Deixe de saudosismo.

Levante-se desta rede, cadeira de balanço, ou o que quer que se assemelhe. Há muita vida a ser desbravada ainda.

Há empregos sobrando na empresa VIDA S/A.

Portanto, participe de seus processos seletivos.

Faça a barba ou passe batom, mas cuide-se! Saia da posição de "aposentado desleixado".

Vá viver os bons anos da vida que ainda tem de forma plena, abrindo-se a inúmeras outras formas de ser feliz e de preencher o tempo com qualidade, agora escolhendo por si mesmo em que investirá as preciosas horas de vida plena, de sua bela maturidade.

Você tem mais uns 40 anos de vida ativa.
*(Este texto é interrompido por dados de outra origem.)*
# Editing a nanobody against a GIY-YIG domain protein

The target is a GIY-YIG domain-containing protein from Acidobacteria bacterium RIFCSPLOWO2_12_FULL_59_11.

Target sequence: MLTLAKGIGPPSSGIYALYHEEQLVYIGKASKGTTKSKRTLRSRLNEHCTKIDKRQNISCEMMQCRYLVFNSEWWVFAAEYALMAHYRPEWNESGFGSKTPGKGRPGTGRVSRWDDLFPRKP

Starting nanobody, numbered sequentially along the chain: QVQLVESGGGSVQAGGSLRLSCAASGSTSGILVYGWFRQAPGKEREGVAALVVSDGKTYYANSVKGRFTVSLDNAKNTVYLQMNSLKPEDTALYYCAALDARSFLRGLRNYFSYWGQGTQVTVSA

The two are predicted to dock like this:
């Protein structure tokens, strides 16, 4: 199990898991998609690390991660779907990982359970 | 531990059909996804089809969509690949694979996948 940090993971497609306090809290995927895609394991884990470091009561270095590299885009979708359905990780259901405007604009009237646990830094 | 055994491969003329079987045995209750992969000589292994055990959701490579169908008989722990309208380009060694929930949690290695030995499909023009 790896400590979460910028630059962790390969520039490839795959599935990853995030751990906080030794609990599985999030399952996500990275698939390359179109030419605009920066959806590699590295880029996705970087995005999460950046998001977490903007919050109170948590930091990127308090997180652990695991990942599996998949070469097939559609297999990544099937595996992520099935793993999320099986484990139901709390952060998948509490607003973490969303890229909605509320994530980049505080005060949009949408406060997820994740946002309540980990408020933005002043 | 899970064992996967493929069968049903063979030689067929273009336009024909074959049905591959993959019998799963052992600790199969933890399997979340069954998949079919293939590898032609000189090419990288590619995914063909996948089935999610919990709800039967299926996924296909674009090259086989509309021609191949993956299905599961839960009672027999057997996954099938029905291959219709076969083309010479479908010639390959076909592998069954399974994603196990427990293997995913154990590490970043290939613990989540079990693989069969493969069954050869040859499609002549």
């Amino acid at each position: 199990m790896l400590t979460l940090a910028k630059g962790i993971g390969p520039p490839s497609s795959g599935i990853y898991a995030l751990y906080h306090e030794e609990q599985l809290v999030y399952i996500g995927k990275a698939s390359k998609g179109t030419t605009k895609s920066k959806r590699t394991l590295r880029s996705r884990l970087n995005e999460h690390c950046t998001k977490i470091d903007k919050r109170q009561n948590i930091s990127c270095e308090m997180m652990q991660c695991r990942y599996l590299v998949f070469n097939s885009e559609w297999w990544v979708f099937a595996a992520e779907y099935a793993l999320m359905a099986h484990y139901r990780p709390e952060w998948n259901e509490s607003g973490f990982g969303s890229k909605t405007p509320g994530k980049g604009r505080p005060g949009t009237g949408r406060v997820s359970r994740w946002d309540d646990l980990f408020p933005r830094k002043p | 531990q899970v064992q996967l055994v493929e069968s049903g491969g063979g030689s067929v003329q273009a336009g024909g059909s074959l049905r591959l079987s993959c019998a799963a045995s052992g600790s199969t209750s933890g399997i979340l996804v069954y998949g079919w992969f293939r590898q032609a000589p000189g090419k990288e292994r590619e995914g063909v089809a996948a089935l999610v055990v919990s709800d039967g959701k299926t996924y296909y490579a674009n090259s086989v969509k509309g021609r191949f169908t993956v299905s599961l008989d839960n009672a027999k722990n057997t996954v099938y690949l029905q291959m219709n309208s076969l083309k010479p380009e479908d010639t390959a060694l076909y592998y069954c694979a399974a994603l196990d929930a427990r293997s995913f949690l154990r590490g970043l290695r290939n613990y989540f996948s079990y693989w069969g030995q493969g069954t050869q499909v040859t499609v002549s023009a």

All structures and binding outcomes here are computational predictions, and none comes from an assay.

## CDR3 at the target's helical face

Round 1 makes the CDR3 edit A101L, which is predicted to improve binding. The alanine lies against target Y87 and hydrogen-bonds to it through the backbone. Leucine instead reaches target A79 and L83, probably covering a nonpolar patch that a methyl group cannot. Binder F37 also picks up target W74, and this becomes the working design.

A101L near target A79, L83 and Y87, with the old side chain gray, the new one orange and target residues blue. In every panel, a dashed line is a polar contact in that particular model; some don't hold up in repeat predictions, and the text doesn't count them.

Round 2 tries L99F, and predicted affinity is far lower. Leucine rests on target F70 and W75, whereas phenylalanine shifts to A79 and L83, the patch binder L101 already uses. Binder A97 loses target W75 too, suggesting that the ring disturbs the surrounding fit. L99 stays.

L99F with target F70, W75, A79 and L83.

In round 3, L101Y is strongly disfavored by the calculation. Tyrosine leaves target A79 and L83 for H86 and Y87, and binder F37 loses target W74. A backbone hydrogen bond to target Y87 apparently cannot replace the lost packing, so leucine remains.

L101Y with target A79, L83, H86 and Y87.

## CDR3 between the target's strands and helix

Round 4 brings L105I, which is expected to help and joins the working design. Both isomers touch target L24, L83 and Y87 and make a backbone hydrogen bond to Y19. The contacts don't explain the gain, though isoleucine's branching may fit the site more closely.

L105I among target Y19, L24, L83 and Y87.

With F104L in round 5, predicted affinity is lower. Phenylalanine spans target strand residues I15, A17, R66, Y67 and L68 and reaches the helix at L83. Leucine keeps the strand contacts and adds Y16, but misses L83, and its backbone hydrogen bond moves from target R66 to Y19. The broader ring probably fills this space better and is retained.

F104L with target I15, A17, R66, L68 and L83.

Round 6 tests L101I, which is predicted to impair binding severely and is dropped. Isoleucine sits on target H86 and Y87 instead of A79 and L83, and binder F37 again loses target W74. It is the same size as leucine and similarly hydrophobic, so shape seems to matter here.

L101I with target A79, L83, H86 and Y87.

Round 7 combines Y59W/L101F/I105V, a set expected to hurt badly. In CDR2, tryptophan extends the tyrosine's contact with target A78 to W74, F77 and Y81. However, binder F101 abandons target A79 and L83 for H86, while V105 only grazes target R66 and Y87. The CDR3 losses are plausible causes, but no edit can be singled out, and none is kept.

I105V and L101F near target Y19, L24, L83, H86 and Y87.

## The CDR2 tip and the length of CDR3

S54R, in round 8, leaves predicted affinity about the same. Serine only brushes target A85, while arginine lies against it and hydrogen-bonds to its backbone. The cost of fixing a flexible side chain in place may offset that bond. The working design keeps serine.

Tome mais sorvete e menos sopa. Tome mais banho de chuva e menos de chuveiro.

Tome mais chá e menos tarja preta.

Tome mais doses de gratidão, doação e compaixão e menos doses de você mesmo. Existem muitas pessoas para as quais você pode ser bênção.

Pense nisso, os ecos do que fará com a sua vida, a partir de agora, ecoarão na eternidade dos que de ti se fizerem morada.
Tu és eterno demais para pendurar as chuteiras no jogo da vida.